El Juicio a las Juntas rediseñó el mapa político. Al consenso sobre el juzgamiento de los crímenes buscado por el alfonsinismo de los primeros tiempos se sumaron una parte de la dirigencia peronista y la mayoría de sus simpatizantes. La actitud frente a la necesidad de revisar los actos de la dictadura partió aguas, a tal punto que fue un toque distintivo del peronismo renovador que nacía con Antonio Cafiero como jefe.
En paralelo hubo otro campo de consenso más, que también sería definitorio hacia el futuro: la política exterior de integración y pacifismo con los vecinos.

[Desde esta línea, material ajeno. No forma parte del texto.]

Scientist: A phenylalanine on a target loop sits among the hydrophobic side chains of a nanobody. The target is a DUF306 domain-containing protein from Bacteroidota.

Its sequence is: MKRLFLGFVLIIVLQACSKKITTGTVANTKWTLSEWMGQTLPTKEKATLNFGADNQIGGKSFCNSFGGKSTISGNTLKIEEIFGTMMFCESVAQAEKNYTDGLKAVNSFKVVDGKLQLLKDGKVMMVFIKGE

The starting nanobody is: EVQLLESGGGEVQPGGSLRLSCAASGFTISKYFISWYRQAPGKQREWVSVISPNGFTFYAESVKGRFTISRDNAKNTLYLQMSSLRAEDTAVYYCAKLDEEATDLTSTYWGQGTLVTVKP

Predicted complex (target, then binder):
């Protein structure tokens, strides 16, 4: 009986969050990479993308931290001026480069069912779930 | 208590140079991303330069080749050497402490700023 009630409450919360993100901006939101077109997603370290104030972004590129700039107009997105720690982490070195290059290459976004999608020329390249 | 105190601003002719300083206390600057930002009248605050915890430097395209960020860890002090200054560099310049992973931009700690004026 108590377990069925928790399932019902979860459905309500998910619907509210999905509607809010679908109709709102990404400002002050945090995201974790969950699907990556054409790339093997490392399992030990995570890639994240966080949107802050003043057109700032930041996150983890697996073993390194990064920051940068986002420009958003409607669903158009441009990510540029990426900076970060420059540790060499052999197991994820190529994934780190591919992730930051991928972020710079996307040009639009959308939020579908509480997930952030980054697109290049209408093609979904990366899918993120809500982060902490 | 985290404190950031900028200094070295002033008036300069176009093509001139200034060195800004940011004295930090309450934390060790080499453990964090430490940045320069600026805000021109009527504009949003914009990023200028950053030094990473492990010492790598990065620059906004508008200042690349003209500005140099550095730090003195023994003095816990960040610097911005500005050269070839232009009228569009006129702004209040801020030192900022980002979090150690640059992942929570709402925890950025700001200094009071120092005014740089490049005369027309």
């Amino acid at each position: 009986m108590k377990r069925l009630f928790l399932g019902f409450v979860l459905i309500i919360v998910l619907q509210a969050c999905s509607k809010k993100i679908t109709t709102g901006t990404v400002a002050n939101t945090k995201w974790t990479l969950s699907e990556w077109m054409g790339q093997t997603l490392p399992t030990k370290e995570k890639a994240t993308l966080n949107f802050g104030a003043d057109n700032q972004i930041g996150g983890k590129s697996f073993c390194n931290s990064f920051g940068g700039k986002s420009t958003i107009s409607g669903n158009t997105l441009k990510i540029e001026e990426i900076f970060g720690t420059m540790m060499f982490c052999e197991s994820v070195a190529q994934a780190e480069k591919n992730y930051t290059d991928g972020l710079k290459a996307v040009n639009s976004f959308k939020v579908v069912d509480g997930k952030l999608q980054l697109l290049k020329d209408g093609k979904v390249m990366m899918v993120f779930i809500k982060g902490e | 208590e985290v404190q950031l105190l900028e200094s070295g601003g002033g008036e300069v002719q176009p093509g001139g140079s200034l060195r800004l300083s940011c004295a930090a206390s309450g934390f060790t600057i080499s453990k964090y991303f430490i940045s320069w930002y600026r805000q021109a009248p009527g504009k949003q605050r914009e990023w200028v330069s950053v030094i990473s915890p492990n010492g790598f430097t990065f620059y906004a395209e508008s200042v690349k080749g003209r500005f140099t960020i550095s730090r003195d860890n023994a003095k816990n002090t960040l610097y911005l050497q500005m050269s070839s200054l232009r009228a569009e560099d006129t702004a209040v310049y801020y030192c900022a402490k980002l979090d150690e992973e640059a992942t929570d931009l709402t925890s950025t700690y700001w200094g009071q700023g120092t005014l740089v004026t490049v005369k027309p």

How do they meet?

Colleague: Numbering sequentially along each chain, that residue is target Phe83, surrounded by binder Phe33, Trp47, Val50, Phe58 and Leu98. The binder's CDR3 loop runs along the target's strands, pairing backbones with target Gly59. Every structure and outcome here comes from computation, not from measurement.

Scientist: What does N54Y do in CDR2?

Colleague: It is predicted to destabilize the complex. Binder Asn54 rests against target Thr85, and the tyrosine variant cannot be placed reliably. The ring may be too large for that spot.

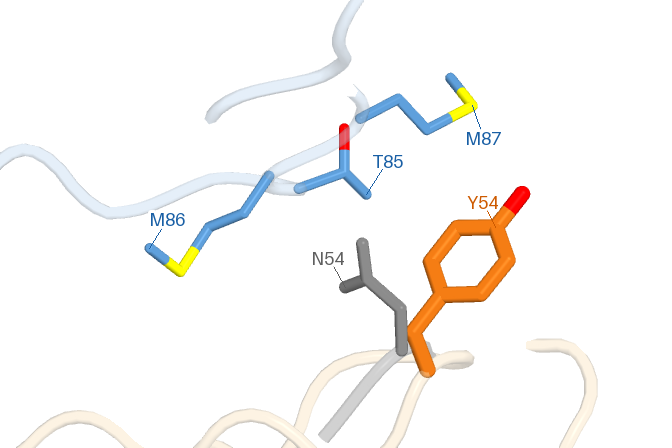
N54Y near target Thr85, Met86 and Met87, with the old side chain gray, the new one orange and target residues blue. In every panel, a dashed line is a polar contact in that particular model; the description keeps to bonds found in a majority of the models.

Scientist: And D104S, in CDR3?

La sincronía es notable. El 20 de septiembre de 1984, la Comisión Nacional sobre la Desaparición de Personas (Conadep) entregó el informe con los datos del horror que le había pedido Alfonsín. El 25 de noviembre de ese mismo año el Gobierno realizó una consulta popular para conocer la opinión sobre si había que ponerle fin al diferendo con Chile por el Canal de Beagle. Con una participación del 70 por ciento, el Sí ganó con el 82,60 por ciento frente al 17,40 por ciento del No. Aplastante.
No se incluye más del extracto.